* Work item: Leave every picture out, and give again exactly the lines from the one containing "On one flank, the" through the end of the listing.

* Stored data:

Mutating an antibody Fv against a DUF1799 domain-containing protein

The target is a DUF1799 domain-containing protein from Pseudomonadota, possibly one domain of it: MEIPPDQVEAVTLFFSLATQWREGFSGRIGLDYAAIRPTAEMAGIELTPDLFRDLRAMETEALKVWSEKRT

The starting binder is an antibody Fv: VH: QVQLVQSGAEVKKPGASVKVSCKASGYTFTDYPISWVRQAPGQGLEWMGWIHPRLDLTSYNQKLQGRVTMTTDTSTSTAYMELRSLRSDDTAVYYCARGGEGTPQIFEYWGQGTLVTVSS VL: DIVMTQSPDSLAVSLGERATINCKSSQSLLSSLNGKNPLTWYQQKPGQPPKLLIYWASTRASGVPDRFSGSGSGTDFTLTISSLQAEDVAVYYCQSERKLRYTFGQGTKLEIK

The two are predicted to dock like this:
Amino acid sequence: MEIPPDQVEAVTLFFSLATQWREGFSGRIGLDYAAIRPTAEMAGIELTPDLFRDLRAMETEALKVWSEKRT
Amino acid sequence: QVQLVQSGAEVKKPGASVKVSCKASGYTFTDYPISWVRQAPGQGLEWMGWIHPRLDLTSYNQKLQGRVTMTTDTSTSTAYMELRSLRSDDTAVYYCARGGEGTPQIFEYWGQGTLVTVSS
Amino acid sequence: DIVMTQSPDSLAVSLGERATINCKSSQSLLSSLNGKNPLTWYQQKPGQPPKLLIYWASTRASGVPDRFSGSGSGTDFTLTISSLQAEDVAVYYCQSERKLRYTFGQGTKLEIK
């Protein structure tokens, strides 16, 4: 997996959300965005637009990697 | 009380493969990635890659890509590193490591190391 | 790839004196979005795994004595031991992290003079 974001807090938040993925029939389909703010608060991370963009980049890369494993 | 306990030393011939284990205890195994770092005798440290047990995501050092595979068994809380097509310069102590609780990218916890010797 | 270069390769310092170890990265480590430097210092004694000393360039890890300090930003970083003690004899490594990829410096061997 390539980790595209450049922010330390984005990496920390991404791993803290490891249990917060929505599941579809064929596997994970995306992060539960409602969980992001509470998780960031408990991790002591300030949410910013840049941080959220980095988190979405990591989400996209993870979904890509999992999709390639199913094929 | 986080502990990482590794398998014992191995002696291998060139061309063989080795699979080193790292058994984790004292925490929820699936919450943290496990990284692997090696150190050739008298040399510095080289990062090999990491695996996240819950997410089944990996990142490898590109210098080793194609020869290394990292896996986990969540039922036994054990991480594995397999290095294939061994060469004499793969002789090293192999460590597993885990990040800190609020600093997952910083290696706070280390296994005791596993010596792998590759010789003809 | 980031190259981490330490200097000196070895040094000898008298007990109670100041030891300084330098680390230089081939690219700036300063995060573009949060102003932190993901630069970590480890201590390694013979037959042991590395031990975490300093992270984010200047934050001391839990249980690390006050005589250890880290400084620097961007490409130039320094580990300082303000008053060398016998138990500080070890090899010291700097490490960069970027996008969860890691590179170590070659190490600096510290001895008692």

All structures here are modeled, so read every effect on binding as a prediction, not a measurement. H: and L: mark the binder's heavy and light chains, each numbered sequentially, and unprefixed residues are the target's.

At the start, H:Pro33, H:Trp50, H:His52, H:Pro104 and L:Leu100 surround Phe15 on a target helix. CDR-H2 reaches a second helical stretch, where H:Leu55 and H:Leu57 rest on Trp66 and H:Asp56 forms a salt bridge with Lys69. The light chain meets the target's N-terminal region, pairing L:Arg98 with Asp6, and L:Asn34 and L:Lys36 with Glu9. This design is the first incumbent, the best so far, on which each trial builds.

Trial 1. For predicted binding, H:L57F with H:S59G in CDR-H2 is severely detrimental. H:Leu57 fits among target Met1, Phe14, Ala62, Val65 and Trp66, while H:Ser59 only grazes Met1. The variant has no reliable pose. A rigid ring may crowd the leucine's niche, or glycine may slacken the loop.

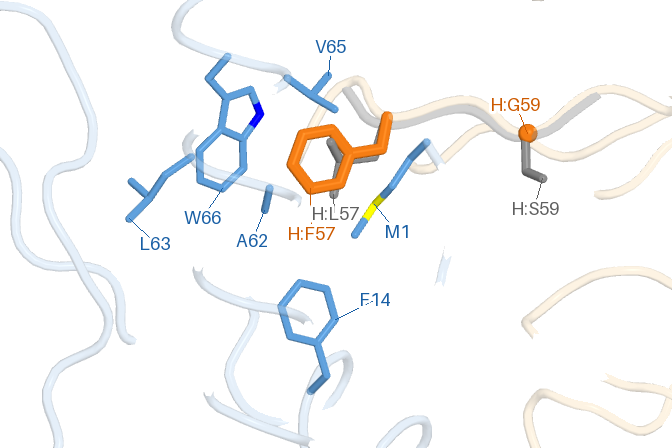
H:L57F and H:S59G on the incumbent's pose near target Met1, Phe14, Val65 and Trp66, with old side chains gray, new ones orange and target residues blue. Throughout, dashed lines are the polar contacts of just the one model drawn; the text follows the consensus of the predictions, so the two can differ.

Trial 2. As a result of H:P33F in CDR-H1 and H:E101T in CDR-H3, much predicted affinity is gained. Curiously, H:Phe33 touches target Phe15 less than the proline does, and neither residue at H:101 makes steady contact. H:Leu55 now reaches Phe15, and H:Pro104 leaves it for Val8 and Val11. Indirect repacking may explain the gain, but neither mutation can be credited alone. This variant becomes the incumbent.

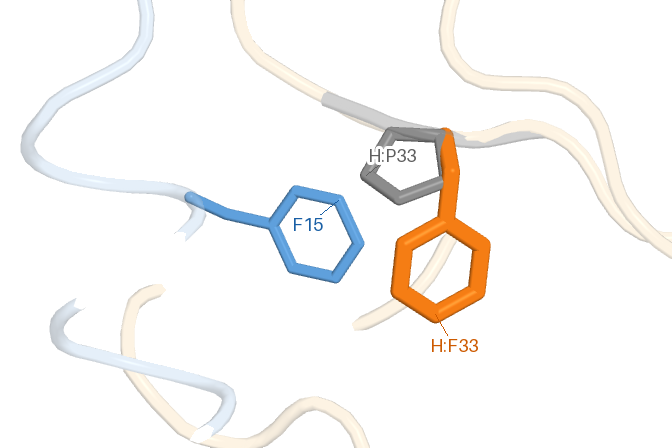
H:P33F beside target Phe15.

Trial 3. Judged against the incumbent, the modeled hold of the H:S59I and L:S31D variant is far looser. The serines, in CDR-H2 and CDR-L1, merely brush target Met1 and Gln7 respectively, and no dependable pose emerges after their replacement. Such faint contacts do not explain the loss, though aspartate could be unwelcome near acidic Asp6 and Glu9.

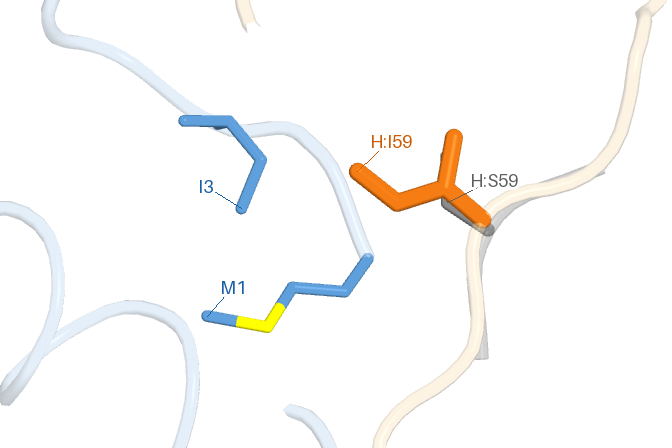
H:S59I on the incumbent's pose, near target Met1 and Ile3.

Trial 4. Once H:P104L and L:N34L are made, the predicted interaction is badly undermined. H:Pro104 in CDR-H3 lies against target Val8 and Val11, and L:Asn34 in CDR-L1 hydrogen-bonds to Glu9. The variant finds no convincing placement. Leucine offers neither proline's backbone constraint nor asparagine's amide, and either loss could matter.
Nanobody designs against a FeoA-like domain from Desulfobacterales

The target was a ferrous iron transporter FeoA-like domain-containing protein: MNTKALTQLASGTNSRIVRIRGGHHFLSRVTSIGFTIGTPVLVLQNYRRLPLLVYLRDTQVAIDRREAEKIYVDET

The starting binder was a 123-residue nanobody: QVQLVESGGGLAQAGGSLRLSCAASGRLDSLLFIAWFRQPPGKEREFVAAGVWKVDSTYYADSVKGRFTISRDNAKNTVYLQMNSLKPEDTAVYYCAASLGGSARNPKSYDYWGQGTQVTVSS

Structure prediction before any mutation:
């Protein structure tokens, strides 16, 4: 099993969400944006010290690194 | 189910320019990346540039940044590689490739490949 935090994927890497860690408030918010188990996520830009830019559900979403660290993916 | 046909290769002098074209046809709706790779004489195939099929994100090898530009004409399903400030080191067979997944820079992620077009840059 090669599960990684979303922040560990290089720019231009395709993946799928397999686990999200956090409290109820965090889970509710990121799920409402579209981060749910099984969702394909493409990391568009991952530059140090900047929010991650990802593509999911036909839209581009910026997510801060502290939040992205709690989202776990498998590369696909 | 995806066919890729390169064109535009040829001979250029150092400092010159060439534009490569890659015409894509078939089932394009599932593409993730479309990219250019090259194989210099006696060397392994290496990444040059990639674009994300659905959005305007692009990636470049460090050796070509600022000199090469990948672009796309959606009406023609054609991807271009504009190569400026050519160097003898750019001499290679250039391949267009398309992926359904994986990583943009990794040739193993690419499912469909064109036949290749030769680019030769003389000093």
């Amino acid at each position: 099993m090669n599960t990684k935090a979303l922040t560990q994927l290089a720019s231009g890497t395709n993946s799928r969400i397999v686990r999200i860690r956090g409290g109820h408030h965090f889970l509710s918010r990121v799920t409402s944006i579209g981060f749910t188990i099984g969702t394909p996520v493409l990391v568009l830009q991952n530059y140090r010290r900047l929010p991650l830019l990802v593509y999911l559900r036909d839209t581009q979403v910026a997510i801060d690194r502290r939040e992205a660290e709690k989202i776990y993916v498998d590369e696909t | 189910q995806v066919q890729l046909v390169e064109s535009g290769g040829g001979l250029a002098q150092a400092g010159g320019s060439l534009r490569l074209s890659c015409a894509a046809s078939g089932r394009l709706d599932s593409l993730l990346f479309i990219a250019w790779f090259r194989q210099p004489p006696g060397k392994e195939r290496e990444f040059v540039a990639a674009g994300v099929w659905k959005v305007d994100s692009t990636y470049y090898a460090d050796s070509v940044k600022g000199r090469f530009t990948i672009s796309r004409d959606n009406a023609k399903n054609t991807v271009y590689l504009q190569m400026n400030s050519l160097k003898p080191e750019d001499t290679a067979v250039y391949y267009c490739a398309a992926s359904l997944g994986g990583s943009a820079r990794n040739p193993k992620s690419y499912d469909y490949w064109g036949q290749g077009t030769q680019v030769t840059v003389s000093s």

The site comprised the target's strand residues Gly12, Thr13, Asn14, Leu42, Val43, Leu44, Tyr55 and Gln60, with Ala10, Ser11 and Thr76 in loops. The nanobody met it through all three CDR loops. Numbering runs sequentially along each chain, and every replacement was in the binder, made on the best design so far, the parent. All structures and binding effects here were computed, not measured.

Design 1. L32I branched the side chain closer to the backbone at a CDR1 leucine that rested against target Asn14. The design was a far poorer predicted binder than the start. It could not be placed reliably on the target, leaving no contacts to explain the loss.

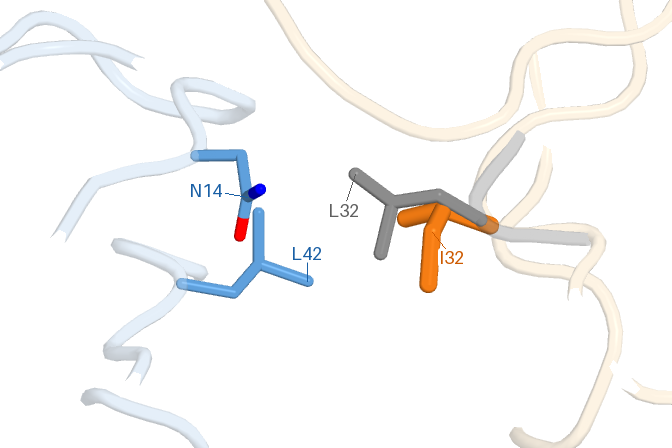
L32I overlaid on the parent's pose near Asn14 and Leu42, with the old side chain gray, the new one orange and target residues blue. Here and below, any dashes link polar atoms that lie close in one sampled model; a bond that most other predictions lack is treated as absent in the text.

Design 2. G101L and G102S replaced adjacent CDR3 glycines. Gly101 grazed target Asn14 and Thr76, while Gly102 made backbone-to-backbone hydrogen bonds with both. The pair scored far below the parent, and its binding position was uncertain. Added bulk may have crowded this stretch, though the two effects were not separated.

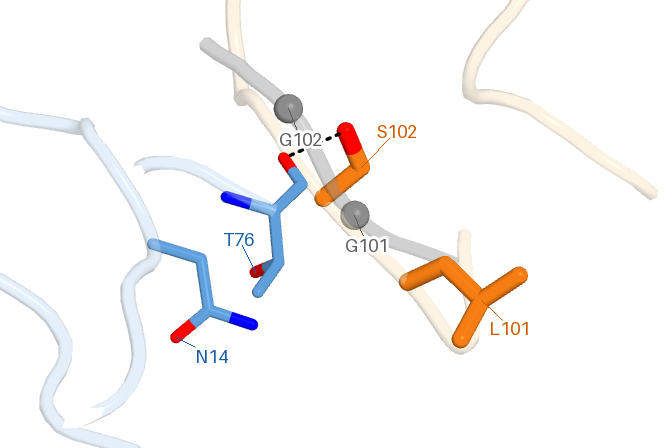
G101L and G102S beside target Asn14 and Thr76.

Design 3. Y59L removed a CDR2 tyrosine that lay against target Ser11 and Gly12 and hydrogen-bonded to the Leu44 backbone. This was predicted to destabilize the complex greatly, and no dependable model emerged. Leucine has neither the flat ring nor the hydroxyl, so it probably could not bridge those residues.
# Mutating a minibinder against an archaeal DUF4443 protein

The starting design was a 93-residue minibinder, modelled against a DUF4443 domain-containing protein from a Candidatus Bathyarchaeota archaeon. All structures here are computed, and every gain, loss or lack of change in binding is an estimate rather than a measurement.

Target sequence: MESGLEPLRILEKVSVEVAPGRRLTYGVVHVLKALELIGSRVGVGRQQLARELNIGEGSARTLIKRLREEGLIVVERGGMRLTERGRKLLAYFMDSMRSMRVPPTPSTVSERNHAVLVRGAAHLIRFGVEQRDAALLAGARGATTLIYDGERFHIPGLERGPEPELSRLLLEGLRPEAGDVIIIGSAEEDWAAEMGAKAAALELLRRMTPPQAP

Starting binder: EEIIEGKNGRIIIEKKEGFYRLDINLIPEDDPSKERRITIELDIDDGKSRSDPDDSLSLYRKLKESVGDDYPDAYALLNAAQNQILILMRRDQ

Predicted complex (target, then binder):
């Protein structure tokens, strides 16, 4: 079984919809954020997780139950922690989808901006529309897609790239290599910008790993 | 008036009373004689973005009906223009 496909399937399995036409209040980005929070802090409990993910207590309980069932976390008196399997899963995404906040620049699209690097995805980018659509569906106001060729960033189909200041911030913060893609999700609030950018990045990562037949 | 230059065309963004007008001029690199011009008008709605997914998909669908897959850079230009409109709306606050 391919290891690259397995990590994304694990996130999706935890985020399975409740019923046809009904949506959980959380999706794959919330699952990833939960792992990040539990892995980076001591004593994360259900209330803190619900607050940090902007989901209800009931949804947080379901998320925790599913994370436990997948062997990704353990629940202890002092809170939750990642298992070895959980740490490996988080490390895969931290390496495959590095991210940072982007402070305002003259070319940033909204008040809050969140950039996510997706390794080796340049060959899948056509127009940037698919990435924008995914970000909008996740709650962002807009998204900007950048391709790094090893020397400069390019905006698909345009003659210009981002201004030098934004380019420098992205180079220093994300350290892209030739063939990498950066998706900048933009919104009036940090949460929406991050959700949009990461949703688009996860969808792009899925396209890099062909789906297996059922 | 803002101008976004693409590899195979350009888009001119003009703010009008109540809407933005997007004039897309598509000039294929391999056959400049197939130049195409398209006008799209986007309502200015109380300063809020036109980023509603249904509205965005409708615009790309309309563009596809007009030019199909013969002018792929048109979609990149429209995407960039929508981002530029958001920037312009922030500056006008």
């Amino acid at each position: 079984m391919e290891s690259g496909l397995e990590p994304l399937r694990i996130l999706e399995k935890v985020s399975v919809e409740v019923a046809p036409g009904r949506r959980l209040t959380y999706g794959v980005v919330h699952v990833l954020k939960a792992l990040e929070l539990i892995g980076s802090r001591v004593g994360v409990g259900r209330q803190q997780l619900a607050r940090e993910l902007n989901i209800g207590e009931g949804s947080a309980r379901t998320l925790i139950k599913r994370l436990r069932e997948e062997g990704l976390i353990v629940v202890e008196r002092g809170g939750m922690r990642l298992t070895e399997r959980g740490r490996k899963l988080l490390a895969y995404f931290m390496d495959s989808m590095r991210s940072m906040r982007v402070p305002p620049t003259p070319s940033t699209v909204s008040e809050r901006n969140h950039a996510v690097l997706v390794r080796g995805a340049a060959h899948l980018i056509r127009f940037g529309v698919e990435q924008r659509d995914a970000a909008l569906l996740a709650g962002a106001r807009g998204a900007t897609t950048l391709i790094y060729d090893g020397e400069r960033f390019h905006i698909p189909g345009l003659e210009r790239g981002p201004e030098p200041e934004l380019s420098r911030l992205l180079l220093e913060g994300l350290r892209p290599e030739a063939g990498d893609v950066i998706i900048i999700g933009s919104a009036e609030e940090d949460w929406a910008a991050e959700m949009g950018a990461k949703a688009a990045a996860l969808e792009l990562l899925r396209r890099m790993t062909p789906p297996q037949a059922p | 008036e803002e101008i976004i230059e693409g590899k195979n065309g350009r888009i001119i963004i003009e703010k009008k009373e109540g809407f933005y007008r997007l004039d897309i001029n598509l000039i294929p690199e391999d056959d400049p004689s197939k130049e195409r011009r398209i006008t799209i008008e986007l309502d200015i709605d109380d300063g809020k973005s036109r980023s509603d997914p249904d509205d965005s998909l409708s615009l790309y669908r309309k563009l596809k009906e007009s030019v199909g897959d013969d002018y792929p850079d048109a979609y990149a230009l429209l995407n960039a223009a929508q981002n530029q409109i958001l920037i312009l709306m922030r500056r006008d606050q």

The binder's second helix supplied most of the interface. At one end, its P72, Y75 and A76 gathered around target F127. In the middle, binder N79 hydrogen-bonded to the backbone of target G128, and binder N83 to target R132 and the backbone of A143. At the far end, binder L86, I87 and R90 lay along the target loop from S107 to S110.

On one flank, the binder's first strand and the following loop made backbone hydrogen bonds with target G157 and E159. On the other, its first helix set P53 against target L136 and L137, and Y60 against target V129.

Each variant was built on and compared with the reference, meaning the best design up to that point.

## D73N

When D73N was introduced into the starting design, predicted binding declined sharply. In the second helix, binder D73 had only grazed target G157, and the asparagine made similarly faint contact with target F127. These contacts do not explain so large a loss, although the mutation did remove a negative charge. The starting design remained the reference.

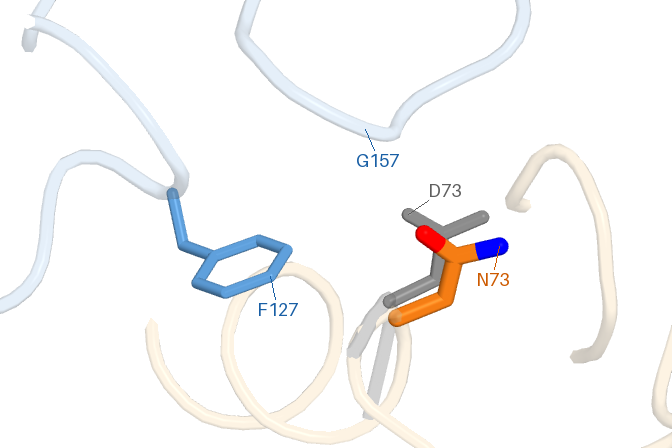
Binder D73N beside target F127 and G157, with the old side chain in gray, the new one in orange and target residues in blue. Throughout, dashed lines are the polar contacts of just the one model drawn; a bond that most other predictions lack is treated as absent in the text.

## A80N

* Answer below:
On one flank, the binder's first strand and the following loop made backbone hydrogen bonds with target G157 and E159. On the other, its first helix set P53 against target L136 and L137, and Y60 against target V129.

Each variant was built on and compared with the reference, meaning the best design up to that point.

## D73N

When D73N was introduced into the starting design, predicted binding declined sharply. In the second helix, binder D73 had only grazed target G157, and the asparagine made similarly faint contact with target F127. These contacts do not explain so large a loss, although the mutation did remove a negative charge. The starting design remained the reference.

Binder D73N beside target F127 and G157, with the old side chain in gray, the new one in orange and target residues in blue. Throughout, dashed lines are the polar contacts of just the one model drawn; a bond that most other predictions lack is treated as absent in the text.

## A80N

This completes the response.